In the data below, begin at the line with "L:E51R laid onto" and stop after the line with "3. H:L101Y places"; output those lines exactly and no pictures.

Collection entries:
+ + + +
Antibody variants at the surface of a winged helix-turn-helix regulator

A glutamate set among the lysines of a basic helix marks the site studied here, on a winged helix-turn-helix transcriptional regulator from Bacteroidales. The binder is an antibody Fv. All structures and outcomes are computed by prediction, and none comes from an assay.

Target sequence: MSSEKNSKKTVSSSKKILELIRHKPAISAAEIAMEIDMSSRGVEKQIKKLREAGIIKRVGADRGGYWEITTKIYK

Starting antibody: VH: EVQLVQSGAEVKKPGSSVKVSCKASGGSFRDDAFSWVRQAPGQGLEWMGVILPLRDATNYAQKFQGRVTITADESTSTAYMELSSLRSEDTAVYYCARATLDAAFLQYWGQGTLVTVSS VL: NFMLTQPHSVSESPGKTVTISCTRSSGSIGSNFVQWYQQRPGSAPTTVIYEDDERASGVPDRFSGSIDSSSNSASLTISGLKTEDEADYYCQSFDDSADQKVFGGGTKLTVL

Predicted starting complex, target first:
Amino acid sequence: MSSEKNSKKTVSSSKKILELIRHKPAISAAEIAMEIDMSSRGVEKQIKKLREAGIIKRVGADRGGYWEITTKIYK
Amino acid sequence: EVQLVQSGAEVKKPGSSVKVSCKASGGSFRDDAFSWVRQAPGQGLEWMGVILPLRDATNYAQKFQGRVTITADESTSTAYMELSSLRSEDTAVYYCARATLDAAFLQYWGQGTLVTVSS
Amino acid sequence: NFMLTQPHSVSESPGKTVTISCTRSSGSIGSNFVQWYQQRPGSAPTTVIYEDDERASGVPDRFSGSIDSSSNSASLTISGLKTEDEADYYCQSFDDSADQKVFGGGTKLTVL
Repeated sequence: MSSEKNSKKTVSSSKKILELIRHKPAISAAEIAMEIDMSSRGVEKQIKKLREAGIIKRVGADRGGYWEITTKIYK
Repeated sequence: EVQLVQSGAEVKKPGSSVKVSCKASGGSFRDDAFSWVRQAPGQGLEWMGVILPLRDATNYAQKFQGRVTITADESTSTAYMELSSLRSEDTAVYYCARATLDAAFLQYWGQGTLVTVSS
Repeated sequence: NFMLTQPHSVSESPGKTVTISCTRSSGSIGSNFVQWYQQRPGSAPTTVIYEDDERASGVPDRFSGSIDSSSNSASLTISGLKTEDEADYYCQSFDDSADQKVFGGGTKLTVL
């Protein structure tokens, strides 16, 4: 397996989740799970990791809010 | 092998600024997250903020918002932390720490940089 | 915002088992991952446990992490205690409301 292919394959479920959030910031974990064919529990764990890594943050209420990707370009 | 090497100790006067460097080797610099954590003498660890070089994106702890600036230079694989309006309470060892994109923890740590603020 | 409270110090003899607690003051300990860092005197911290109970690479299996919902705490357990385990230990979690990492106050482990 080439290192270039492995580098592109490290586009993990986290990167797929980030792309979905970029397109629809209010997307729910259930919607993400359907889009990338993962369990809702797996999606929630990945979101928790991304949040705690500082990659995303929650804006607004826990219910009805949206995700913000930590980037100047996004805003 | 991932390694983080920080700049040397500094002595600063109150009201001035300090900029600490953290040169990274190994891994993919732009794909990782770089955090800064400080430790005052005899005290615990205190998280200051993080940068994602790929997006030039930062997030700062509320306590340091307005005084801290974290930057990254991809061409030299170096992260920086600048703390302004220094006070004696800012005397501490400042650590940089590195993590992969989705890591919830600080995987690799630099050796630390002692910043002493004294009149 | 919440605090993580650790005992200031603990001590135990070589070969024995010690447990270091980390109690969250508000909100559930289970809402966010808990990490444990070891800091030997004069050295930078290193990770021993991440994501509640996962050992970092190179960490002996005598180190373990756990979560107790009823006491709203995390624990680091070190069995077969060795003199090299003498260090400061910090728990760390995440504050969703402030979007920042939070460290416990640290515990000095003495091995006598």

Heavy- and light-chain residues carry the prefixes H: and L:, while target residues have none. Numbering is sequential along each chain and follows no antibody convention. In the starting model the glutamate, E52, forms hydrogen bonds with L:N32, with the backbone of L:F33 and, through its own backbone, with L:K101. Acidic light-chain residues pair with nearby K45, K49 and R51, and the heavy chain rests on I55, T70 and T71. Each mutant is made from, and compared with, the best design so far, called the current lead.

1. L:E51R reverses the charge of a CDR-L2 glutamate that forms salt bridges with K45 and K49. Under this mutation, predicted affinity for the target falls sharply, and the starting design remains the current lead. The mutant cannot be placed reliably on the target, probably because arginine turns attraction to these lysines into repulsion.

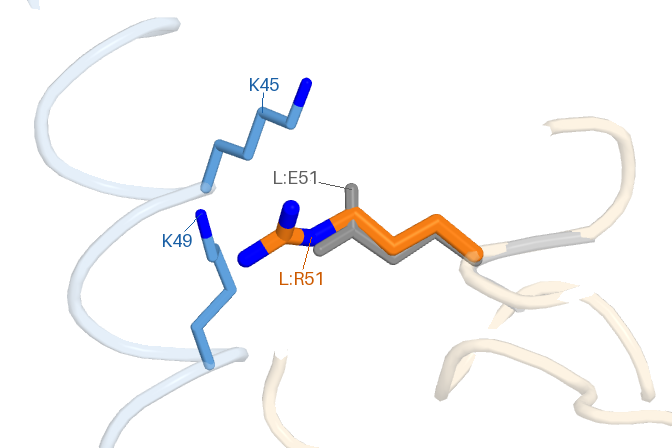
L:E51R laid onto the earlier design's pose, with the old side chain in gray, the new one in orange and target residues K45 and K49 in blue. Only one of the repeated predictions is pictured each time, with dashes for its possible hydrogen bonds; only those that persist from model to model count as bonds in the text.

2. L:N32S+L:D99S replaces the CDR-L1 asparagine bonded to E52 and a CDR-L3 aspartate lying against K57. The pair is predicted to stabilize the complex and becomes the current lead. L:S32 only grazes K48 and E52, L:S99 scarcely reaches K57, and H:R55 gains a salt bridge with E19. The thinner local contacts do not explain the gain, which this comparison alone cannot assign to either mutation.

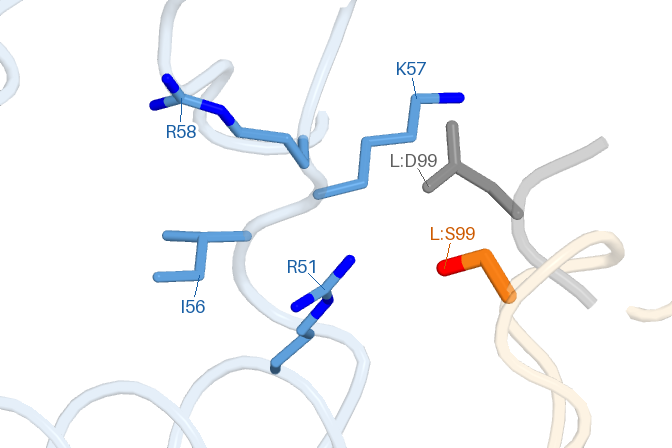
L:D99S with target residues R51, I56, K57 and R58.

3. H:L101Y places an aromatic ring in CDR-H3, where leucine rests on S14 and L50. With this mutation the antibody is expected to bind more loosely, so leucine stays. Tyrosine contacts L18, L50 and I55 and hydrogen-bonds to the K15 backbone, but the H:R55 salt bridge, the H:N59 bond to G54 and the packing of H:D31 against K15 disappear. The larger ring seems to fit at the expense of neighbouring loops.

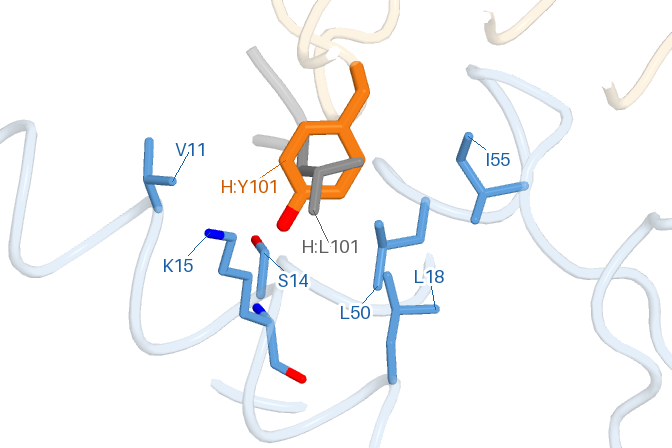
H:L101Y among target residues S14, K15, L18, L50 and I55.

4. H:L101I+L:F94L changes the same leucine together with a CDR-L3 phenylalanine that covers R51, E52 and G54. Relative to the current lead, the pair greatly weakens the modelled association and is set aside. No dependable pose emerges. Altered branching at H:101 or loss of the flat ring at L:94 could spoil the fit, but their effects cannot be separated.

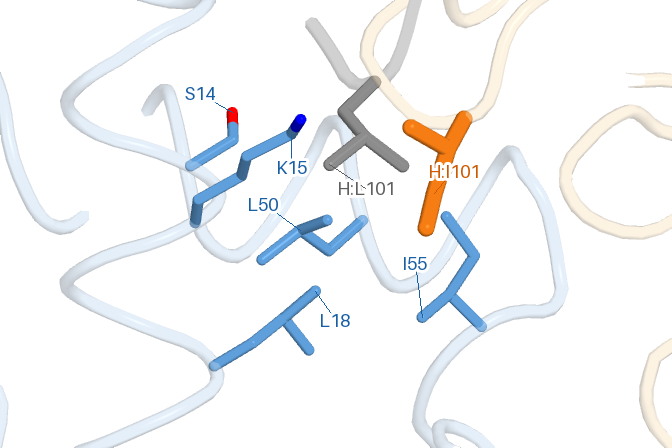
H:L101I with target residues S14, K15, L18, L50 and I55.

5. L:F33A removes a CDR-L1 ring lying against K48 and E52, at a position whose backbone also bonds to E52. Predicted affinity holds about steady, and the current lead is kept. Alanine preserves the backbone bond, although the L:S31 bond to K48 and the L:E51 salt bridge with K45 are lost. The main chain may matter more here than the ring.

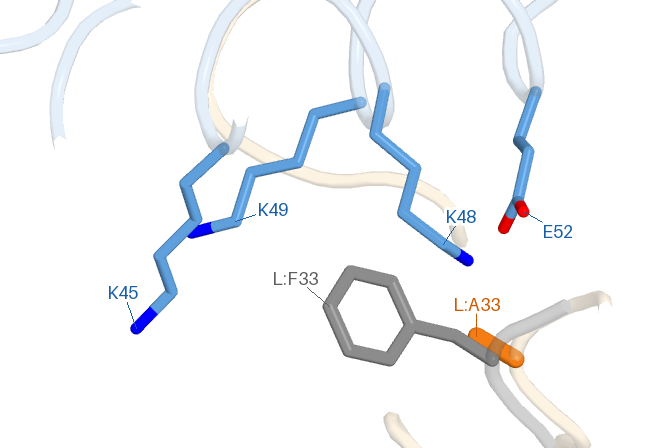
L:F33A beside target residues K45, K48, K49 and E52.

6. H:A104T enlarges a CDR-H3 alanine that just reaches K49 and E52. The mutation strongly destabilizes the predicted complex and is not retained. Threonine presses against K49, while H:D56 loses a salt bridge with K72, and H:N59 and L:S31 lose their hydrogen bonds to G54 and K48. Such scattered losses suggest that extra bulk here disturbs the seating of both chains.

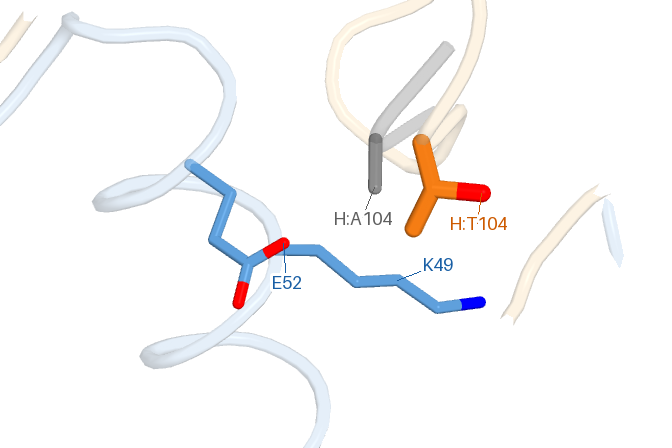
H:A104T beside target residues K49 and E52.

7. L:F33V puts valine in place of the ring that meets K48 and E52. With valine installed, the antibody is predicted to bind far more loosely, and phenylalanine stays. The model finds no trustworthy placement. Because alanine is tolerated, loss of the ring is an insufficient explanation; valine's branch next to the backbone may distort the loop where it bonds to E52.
+ + + +
OUTPUT OF THE EXERCISE —
L:E51R laid onto the earlier design's pose, with the old side chain in gray, the new one in orange and target residues K45 and K49 in blue. Only one of the repeated predictions is pictured each time, with dashes for its possible hydrogen bonds; only those that persist from model to model count as bonds in the text.

2. L:N32S+L:D99S replaces the CDR-L1 asparagine bonded to E52 and a CDR-L3 aspartate lying against K57. The pair is predicted to stabilize the complex and becomes the current lead. L:S32 only grazes K48 and E52, L:S99 scarcely reaches K57, and H:R55 gains a salt bridge with E19. The thinner local contacts do not explain the gain, which this comparison alone cannot assign to either mutation.

L:D99S with target residues R51, I56, K57 and R58.

3. H:L101Y places an aromatic ring in CDR-H3, where leucine rests on S14 and L50. With this mutation the antibody is expected to bind more loosely, so leucine stays. Tyrosine contacts L18, L50 and I55 and hydrogen-bonds to the K15 backbone, but the H:R55 salt bridge, the H:N59 bond to G54 and the packing of H:D31 against K15 disappear. The larger ring seems to fit at the expense of neighbouring loops.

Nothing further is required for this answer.